The Times - Serving Waitsburg, Dayton and the Touchet Valley

By Beka Thompson
The Times 

Flooding, wildfires just another element of 2020

As though a new virus wasn't enough, the year threw some wild weather into the mix


December 31, 2020

Lane Gwinn

The 2020 flood as seen from Preston Ave

WAITSBURG-Keeping with the 'chaos' theme of the year, 2020 offered some extreme weather events.

On Tuesday, February 4, the National Weather Service reported 3.8" of snowfall in the area. On February 5, the snow was washed away by .69" of rainfall, setting a short-lived record. On Friday, February 6, the rainfall record was surpassed once again, with the area receiving .91" in less than 24 hours.

The frozen ground, paired with heavy precipitation and sudden, warm weather, created the perfect conditions for muddy water to break the riverbanks on Lower Hogeye Road, just outside the county line, and in various places above that.

The first banks broke in the very early hours of the morning, sending the river rushing down Lower Hogeye Road, across Highway 12, and, eventually, right down Preston Avenue. Water flooded into basements, garages, and through yards and pastures. While the flood in 2020 was a shorter event than the flood that happened exactly 24 years prior, it was an arguably more intense event, with a higher, faster initial flow rate.

In true small-town fashion, unaffected community members jumped up and took charge. The Waitsburg Christian Church's basement became a gathering spot for hungry flood victims and volunteers who were making efforts to divert the water. Other rooms in the church became sleep centers, so everyone had a safe, warm spot to lay their heads.

Community members like Margie Benson took charge in the kitchen, accepting food donations and piecing together comforting meals while maintaining a constant supply of fresh coffee and hot cocoa.

Neighbors, including Joy Smith and Jillian Henze, stepped up and began coordinating relief efforts, organizing volunteers, clothing and supply donations, and coordinating clean-up efforts.

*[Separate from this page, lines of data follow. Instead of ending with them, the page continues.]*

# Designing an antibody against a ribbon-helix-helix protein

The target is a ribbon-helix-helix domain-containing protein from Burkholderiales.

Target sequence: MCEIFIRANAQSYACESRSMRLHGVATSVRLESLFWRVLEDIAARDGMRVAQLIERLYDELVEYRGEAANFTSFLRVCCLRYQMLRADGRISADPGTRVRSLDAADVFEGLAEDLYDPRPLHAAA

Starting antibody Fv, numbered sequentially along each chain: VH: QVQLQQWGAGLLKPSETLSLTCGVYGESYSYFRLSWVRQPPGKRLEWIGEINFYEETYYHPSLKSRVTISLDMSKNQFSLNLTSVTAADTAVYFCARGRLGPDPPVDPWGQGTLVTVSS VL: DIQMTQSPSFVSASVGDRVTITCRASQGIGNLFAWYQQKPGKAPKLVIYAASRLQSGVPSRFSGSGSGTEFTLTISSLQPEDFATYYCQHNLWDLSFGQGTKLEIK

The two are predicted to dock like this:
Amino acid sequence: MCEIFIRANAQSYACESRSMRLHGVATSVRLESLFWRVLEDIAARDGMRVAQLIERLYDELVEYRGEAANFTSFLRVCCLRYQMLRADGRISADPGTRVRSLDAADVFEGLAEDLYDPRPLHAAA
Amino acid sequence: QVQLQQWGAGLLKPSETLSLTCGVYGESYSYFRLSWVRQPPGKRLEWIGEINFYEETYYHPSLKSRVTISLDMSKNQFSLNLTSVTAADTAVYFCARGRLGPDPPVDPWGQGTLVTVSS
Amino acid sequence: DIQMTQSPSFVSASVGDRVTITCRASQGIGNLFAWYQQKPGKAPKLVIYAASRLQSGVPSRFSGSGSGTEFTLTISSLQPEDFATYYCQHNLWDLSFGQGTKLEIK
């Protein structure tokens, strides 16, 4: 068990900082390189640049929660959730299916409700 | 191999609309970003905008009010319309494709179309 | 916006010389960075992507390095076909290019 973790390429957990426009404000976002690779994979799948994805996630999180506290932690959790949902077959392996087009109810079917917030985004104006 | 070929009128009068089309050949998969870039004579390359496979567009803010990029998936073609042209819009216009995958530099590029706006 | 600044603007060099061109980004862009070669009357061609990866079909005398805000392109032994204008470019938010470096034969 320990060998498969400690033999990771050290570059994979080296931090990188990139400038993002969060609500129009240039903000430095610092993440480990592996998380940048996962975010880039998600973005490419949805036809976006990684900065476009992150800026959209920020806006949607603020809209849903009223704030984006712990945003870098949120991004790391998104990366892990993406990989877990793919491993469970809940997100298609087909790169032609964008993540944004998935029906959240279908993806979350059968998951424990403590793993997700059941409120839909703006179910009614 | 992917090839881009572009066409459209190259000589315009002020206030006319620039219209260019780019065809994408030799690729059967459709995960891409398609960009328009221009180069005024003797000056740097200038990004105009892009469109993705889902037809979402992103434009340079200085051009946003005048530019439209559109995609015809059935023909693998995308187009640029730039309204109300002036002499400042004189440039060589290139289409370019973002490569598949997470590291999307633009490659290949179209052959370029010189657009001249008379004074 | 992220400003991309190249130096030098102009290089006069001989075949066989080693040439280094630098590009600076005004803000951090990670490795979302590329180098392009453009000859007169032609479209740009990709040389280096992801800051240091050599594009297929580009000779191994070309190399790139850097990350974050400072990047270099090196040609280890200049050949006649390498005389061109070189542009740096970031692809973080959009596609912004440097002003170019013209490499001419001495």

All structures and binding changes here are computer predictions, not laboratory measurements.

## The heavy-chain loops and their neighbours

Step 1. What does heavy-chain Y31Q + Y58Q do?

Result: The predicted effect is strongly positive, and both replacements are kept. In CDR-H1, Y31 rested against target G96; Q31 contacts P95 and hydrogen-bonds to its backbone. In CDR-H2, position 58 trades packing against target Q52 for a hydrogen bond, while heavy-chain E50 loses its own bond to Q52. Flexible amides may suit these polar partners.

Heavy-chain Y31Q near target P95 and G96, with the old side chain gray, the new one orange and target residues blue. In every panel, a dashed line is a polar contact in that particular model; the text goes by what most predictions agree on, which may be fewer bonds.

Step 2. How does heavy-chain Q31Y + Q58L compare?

Hundreds of volunteers headed to the gravel pits and fairgrounds to fill sandbags, including a group of 4-H'ers. Friends from Dayton and Walla Walla showed up with trucks, trailers, and tractors used to haul sandbags and other diversion methods to vulnerable areas along the river, and to threatened homes.

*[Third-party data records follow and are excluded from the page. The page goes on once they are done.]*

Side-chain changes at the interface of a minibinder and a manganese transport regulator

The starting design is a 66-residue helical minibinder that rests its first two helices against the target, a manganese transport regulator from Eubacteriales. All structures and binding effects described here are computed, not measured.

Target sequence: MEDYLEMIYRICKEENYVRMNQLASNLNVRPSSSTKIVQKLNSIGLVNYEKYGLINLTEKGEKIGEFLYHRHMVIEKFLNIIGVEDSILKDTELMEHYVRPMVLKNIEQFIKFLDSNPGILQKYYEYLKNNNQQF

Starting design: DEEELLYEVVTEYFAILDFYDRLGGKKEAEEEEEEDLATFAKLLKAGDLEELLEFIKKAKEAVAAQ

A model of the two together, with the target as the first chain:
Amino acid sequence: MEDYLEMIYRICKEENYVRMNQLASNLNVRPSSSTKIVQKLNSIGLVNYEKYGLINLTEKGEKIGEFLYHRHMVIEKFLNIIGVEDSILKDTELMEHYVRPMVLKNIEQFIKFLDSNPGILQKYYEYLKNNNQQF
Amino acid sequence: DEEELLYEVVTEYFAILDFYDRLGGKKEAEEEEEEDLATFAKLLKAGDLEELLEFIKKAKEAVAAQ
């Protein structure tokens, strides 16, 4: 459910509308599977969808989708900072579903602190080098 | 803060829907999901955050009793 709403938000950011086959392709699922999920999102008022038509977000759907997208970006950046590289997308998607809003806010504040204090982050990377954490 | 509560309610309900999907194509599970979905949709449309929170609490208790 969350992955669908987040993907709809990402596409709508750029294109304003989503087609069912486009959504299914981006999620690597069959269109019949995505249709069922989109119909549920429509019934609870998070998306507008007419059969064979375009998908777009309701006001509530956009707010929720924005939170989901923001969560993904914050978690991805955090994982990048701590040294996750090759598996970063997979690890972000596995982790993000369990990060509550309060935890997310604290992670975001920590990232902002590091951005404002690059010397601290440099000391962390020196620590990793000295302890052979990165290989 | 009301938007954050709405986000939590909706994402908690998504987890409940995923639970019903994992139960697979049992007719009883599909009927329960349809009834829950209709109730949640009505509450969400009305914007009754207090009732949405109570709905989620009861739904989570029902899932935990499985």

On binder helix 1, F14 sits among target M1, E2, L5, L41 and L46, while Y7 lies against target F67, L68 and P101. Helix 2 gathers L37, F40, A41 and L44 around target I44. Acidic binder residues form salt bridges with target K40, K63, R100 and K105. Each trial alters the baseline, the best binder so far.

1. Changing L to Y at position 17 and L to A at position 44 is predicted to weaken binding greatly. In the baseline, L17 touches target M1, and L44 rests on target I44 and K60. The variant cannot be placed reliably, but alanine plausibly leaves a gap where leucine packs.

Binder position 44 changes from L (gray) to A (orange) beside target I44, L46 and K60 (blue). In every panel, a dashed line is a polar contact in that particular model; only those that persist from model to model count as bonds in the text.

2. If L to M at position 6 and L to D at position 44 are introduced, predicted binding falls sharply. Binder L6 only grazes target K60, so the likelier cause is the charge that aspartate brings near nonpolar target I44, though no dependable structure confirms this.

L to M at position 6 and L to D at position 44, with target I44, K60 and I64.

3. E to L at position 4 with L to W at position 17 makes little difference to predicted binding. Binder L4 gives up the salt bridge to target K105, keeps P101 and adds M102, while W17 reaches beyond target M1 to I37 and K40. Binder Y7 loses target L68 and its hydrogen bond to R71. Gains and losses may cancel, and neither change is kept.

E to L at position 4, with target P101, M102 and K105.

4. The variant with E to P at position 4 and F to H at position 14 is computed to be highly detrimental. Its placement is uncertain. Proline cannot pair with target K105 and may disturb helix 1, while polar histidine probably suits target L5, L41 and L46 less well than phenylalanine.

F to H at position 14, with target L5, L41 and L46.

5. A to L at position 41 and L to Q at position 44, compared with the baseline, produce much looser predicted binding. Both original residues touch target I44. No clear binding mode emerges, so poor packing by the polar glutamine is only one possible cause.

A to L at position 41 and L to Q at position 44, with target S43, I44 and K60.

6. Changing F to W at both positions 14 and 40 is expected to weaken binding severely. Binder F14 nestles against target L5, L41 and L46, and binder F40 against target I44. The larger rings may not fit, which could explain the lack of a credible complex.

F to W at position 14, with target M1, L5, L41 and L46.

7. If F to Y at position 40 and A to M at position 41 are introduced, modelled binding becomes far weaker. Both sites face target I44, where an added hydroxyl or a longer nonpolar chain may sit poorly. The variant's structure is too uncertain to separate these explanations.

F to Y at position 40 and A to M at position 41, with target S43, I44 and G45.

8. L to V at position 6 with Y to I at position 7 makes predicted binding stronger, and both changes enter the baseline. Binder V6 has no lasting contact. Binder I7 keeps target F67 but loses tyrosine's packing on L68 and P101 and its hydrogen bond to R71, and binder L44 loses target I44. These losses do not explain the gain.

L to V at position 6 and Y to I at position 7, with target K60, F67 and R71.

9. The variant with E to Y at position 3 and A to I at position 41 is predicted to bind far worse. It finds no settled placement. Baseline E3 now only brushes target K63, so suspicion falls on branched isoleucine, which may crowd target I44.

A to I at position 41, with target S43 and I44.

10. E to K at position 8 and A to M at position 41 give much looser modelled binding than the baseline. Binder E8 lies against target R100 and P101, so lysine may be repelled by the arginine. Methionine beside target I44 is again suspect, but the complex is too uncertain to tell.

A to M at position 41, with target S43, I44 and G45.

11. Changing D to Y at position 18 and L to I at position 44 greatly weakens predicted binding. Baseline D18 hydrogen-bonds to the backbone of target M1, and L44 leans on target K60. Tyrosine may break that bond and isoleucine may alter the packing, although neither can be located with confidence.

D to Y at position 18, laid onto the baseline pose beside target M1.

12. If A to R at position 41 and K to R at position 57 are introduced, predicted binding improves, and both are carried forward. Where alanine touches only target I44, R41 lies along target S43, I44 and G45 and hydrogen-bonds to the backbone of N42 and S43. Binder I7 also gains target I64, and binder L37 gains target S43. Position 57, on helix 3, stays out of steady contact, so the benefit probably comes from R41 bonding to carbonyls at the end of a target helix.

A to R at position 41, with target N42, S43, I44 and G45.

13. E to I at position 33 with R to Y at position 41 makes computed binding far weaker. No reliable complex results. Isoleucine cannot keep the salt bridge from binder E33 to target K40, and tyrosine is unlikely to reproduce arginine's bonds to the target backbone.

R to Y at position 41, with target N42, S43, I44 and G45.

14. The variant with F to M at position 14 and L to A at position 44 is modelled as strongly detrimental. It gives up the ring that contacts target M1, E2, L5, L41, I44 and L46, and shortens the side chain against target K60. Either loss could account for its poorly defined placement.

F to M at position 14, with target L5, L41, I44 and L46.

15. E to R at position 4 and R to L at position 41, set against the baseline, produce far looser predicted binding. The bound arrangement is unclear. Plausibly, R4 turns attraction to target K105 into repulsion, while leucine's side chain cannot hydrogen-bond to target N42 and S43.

By the end of the day, the water had receded, but clean-up is continuing nearly a year later. Slowed down by the COVID-19 pandemic, some essential repairs, like those occurring along the levees, were pushed back. Recently a large portion of the levee running along Willard Street was repaired by the U.S Army Corp of Engineers, after it sustained severe damaged. The City of Waitsburg is still waiting on federal disaster funding.

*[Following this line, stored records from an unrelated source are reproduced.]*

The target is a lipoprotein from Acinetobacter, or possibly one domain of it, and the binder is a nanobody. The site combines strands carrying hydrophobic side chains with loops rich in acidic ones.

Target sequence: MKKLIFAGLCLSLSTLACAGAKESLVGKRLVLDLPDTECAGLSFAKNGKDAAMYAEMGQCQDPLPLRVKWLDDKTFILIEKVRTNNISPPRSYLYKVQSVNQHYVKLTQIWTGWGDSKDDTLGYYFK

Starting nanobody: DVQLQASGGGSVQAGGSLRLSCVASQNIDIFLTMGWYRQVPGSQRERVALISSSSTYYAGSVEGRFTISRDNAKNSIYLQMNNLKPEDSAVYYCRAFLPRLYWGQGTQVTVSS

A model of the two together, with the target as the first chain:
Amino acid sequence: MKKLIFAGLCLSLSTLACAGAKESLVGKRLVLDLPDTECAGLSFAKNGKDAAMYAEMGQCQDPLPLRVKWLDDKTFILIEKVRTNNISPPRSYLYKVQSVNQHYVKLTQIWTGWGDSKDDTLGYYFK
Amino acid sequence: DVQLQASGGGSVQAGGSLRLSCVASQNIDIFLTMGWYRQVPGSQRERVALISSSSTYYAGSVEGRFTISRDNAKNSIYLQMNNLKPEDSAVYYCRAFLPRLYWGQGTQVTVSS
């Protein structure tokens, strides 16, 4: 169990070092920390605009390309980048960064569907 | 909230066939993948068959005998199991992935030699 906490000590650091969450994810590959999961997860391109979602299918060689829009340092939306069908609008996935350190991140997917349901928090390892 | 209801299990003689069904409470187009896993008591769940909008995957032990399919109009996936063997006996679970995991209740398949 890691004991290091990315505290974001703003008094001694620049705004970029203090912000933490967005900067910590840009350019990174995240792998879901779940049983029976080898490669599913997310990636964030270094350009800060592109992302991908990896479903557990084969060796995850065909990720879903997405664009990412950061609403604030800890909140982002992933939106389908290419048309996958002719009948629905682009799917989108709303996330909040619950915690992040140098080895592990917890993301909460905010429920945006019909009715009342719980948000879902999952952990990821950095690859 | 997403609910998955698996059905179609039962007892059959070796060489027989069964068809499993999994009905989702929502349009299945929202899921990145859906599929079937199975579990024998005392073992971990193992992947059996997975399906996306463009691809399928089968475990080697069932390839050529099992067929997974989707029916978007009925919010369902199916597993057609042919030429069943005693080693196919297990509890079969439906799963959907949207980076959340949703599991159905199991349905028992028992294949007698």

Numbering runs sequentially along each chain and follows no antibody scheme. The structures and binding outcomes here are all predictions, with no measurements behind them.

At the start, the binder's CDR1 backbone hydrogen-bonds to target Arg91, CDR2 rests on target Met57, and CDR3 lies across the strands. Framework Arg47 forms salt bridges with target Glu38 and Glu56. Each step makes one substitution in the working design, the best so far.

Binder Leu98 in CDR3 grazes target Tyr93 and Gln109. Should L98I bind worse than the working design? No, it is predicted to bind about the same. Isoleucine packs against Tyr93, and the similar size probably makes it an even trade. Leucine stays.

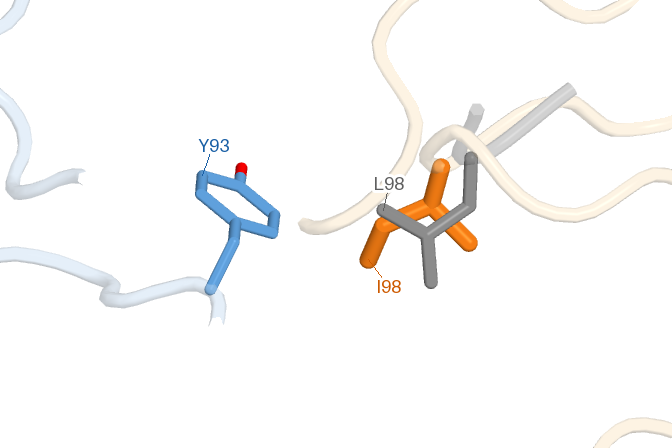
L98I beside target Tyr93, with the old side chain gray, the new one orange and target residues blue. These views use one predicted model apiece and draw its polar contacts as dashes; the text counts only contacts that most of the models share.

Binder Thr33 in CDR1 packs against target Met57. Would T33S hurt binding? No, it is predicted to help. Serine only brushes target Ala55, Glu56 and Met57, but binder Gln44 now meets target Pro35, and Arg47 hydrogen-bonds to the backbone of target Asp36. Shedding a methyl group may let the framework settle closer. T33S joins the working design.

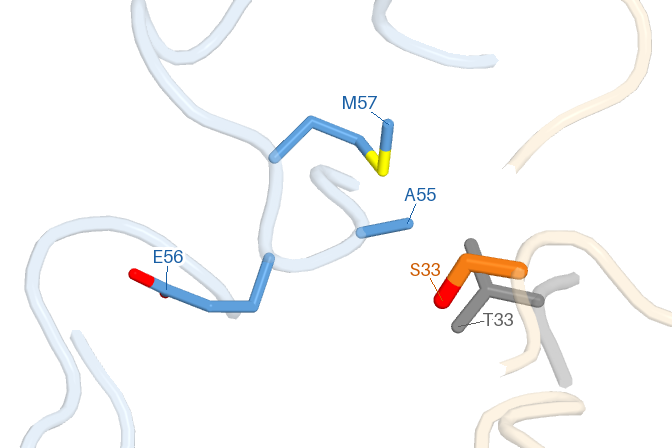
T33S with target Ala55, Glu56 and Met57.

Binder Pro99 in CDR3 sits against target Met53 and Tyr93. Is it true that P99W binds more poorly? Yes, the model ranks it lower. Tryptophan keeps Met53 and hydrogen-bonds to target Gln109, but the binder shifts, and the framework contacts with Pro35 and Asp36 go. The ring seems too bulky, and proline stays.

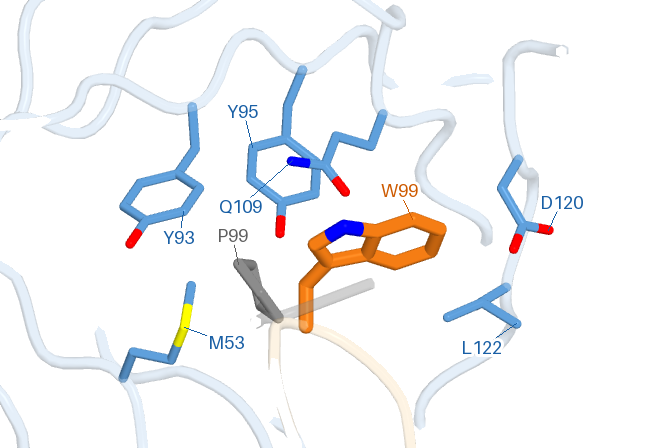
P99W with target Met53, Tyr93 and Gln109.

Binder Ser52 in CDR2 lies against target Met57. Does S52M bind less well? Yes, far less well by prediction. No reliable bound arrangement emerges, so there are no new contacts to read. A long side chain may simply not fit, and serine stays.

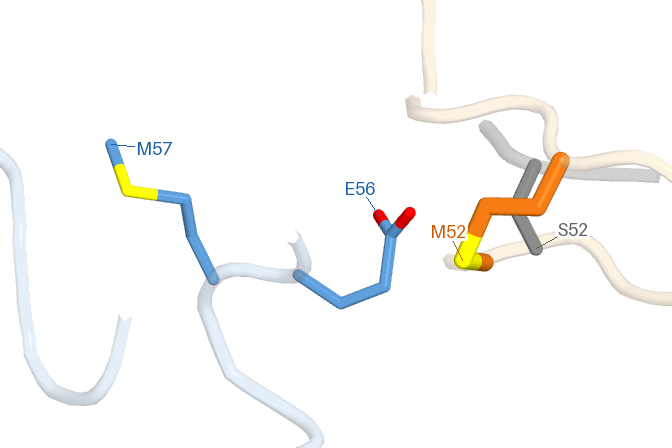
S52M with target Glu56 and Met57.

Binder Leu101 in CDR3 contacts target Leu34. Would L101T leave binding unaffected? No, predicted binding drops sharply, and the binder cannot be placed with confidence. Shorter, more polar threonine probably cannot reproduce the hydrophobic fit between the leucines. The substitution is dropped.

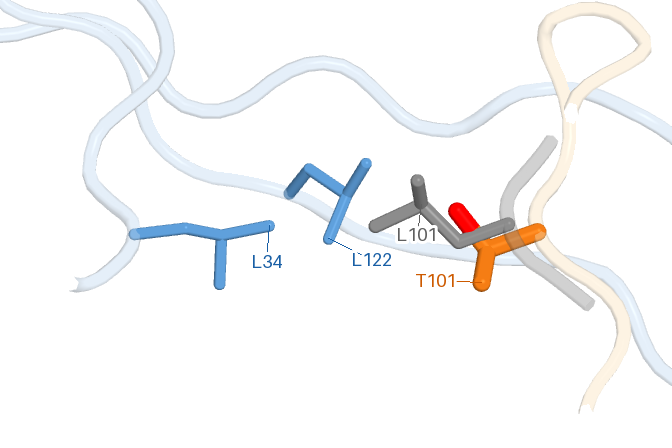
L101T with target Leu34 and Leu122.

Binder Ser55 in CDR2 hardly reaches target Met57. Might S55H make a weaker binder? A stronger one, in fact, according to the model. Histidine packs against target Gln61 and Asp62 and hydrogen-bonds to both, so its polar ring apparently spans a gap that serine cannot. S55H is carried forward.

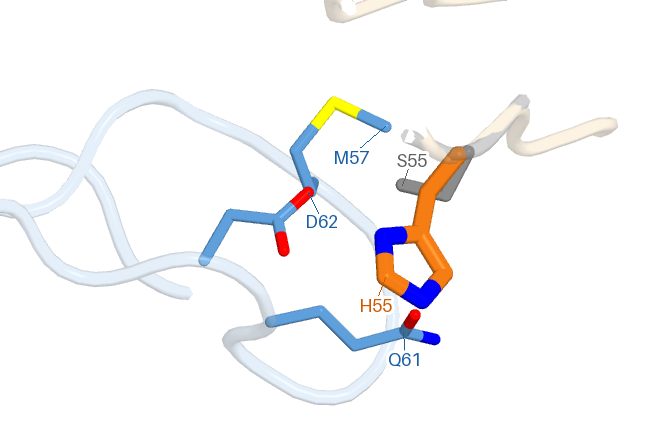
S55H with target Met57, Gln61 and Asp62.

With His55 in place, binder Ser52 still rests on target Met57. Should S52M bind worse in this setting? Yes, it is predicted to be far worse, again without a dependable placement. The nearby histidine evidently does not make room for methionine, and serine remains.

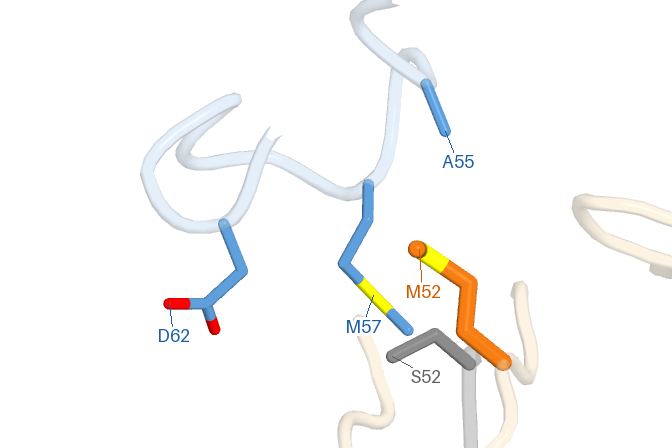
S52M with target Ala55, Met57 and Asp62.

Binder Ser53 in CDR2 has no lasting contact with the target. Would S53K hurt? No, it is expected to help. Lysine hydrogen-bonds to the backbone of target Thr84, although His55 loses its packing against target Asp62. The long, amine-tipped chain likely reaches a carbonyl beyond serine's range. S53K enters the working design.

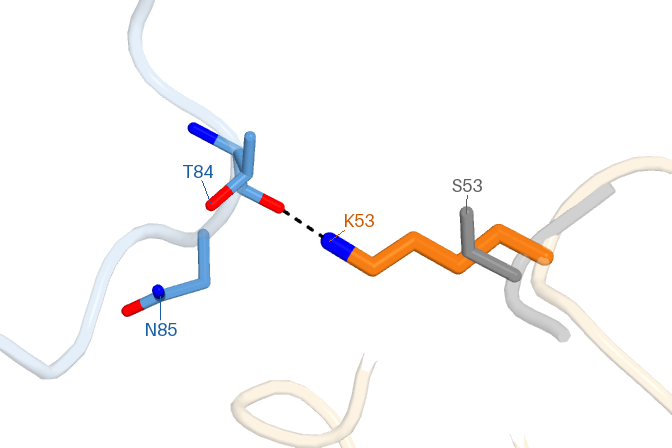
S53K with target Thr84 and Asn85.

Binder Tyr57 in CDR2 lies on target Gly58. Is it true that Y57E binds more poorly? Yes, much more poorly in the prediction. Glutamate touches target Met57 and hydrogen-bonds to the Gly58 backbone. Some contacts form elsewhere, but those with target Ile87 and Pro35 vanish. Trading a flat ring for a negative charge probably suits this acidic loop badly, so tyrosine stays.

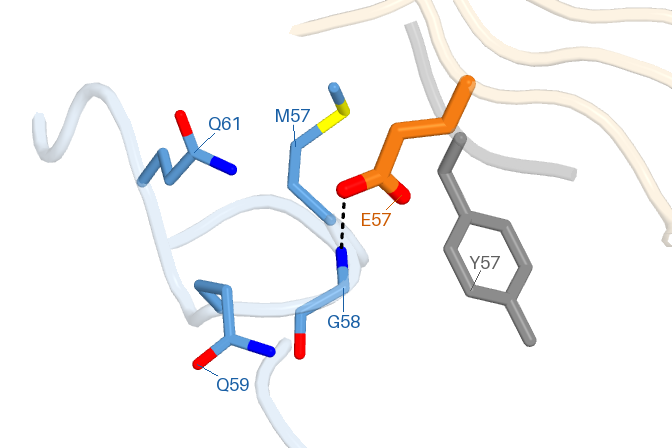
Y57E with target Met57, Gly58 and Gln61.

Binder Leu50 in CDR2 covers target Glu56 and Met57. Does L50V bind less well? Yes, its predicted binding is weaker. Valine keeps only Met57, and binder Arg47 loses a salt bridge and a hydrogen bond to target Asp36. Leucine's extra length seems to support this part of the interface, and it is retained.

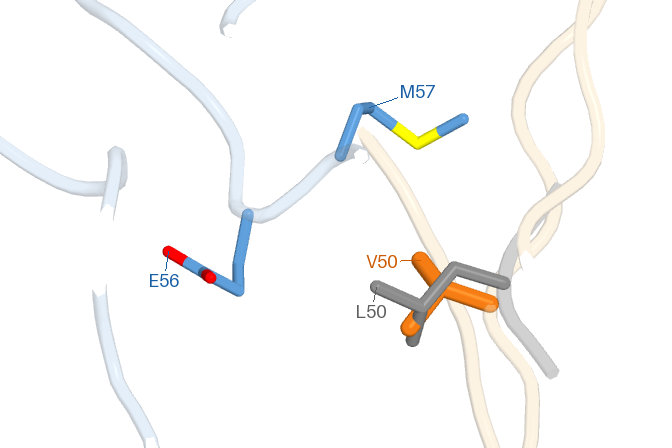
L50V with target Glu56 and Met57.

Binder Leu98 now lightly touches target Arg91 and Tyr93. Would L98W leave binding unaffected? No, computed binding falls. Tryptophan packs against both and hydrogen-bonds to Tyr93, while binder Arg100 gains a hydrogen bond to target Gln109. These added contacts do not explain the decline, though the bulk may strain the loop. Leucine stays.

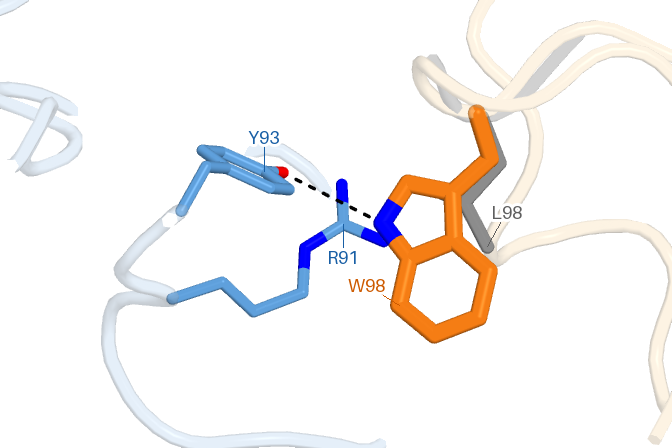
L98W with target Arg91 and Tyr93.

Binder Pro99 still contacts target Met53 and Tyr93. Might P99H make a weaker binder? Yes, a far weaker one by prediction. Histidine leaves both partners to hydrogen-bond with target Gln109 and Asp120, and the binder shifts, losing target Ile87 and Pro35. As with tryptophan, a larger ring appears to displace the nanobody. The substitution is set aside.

From water to fire, the elements were not kind in 2020. In August, heavy smoke blocked out the sun for almost a week. Wildfires across Washington, Oregon, and California were out of control and fueled a massive smoke cloud that hung low over our area, creating hazardous air conditions. On the bright side, everyone was already staying home to combat the COVID-19 virus.

Waitsburg escaped unscathed from the wildfires, but some of our neighbors were not so fortunate. The towns of Malden and Pine City were almost entirely destroyed by the fires. More than 710,000 acres were charred across the state, and more than 375 buildings were lost. The fires destroyed one hundred and eighty-one homes, claimed one Washington resident's life, and injured many more.

A small fire flared in the Pomeroy Ranger District of the Wenaha-Tucannon Wilderness, being dubbed the Rattlesnake Fire. The fire was sparked by lightning in the 15-year-old scar of the 2005 School Fire and remained under 500 acres.

This year we had to adjust our way of life to protect, rebuild, and repair our community from the forces of Mother Nature. Waitsburg has risen to these challenges and now must keep working together through the pandemic as well. Well maintained levees protect from flooding, while masks and social distancing are still the best protection against the virus's spread.